Friday, January 06, 2023

What's Wrong With Human Composting?

Human composting has become a subject of popular discussion, and I see a lot of religiously-minded people acting upset about it. For the life of me, I cannot figure out what the problem is supposed to be. How is this different from burying people in a blanket or wooden coffin, which is what Christians have done for literally thousands of years?

Embalming only really became a thing after the Civil War, it isn't required in any state in the union, and a lot of faiths (e.g., Judaism and Islam) completely forbid embalming. Actually, Christianity is weird for allowing it. Embalming poisons the soil. The embalmers are required to wear full hazmat suits, including respirator, when they do it. Embalming fluid used to contain arsenic, and 19th-century cemeteries are almost all toxic waste sites as a result, leaching arsenic into the ground water.

"Human composting" is pretty much how family cemeteries stay small. Individual family members are serially buried in the same 18 square feet of dirt over the centuries. Monasteries would commonly bury monks one on top of another, and most of their remains would decompose in the ground seamlessly over the centuries so each plot could be re-used.

What is being described in the article is not much different than how human beings have been buried for almost all of human history.

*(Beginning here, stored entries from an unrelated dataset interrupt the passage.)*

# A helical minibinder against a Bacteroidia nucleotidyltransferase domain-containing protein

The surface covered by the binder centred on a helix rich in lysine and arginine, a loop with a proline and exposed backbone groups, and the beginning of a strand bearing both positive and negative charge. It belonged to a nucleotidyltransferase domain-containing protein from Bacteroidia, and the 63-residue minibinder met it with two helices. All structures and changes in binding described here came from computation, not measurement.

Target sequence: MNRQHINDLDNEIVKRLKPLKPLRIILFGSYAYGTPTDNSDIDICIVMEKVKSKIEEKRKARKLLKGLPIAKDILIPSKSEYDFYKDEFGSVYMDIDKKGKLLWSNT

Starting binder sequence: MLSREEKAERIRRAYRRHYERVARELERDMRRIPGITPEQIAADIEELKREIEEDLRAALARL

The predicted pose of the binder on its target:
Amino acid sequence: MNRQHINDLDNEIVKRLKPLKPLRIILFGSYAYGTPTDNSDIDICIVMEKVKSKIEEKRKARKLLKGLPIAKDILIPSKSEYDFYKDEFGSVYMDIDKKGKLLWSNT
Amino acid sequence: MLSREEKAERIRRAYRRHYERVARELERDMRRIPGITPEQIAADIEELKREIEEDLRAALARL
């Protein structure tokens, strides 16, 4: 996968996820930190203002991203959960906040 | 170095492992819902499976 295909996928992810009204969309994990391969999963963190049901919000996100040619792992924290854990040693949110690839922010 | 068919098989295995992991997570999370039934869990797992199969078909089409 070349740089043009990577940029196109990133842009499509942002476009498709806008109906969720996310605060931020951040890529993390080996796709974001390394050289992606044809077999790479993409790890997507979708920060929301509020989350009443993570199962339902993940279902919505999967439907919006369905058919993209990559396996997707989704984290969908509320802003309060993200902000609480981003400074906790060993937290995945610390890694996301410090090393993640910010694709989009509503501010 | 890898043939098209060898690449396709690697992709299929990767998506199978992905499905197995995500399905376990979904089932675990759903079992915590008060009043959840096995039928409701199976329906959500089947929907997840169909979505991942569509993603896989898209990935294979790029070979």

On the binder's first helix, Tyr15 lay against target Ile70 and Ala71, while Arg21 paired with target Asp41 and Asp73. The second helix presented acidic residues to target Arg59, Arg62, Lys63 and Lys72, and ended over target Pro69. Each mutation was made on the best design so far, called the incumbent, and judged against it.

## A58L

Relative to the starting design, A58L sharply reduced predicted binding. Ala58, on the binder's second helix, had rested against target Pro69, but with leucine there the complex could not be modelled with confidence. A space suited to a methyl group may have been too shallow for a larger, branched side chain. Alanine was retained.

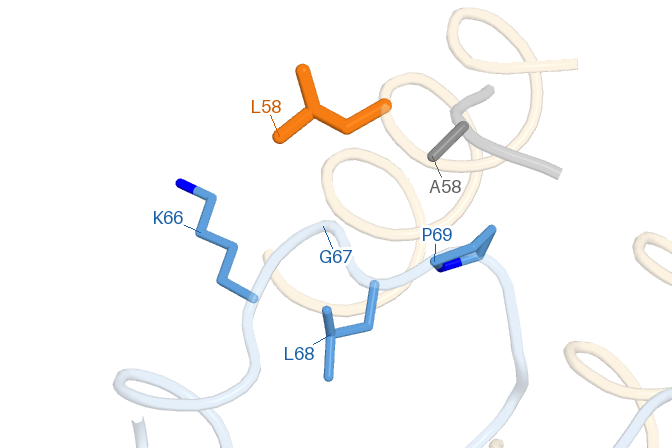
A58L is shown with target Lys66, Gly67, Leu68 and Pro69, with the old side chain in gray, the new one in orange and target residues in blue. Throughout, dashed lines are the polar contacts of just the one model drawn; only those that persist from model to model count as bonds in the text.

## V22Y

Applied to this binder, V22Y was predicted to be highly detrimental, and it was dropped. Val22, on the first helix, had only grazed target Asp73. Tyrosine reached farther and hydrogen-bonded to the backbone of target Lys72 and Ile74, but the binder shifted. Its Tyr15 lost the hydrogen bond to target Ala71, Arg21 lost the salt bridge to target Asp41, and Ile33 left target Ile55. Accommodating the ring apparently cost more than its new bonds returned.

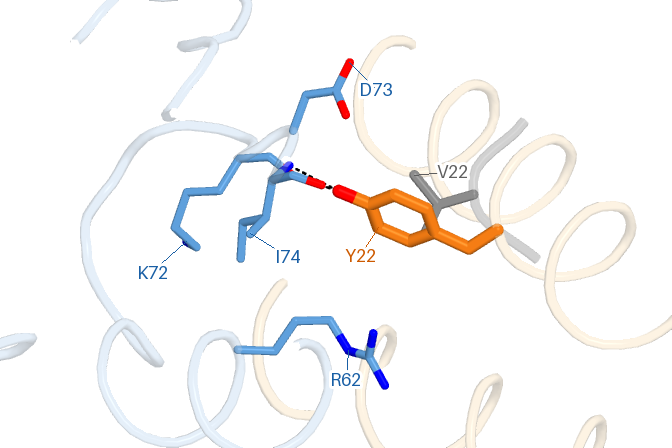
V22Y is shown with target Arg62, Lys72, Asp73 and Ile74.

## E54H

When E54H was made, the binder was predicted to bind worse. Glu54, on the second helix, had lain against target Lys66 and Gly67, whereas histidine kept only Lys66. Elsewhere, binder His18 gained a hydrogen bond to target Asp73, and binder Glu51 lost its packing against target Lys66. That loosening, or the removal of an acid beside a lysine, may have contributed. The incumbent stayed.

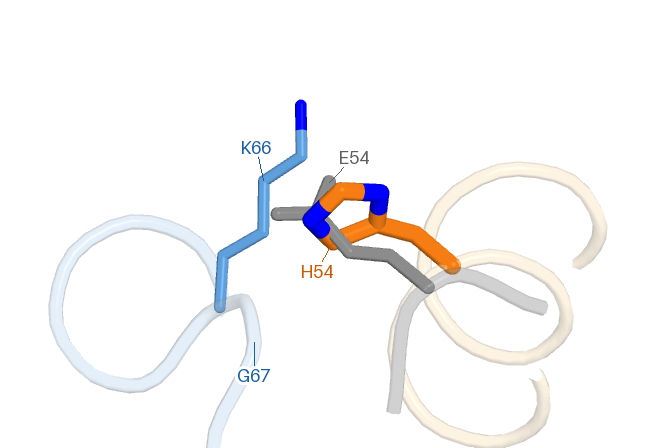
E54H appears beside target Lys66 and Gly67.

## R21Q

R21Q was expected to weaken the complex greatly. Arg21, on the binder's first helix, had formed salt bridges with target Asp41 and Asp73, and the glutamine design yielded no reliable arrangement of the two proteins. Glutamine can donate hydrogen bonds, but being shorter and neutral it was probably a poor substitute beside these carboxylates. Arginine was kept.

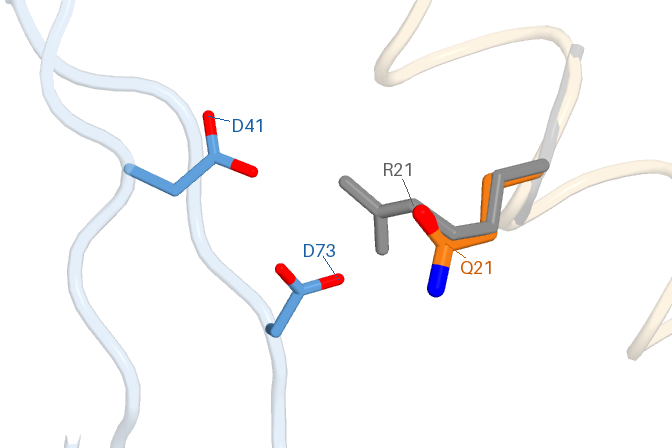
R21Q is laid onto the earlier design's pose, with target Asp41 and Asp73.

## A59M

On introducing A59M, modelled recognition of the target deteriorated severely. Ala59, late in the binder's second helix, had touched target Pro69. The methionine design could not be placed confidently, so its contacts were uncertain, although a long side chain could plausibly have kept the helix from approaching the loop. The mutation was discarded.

What is the big deal? 

Genesis says Adam was formed from the clay, the word "adam" means "red" and is related to the Hebrew "adamah" which means land or soil. St. Paul talks of men as clay vessels (2 Cor 4:7). The Anglican Book of Common Prayer implicitly endorses composting: "we therefore commit this body to the ground, earth to earth, ashes to ashes, dust to dust; in sure and certain hope of the Resurrection to eternal life."

The Catholic liturgy does the same. On Ash Wednesday, the priest inscribes the cross on your forehead with the words, "Remember, man, thou art dust, and to dust thou shalt return."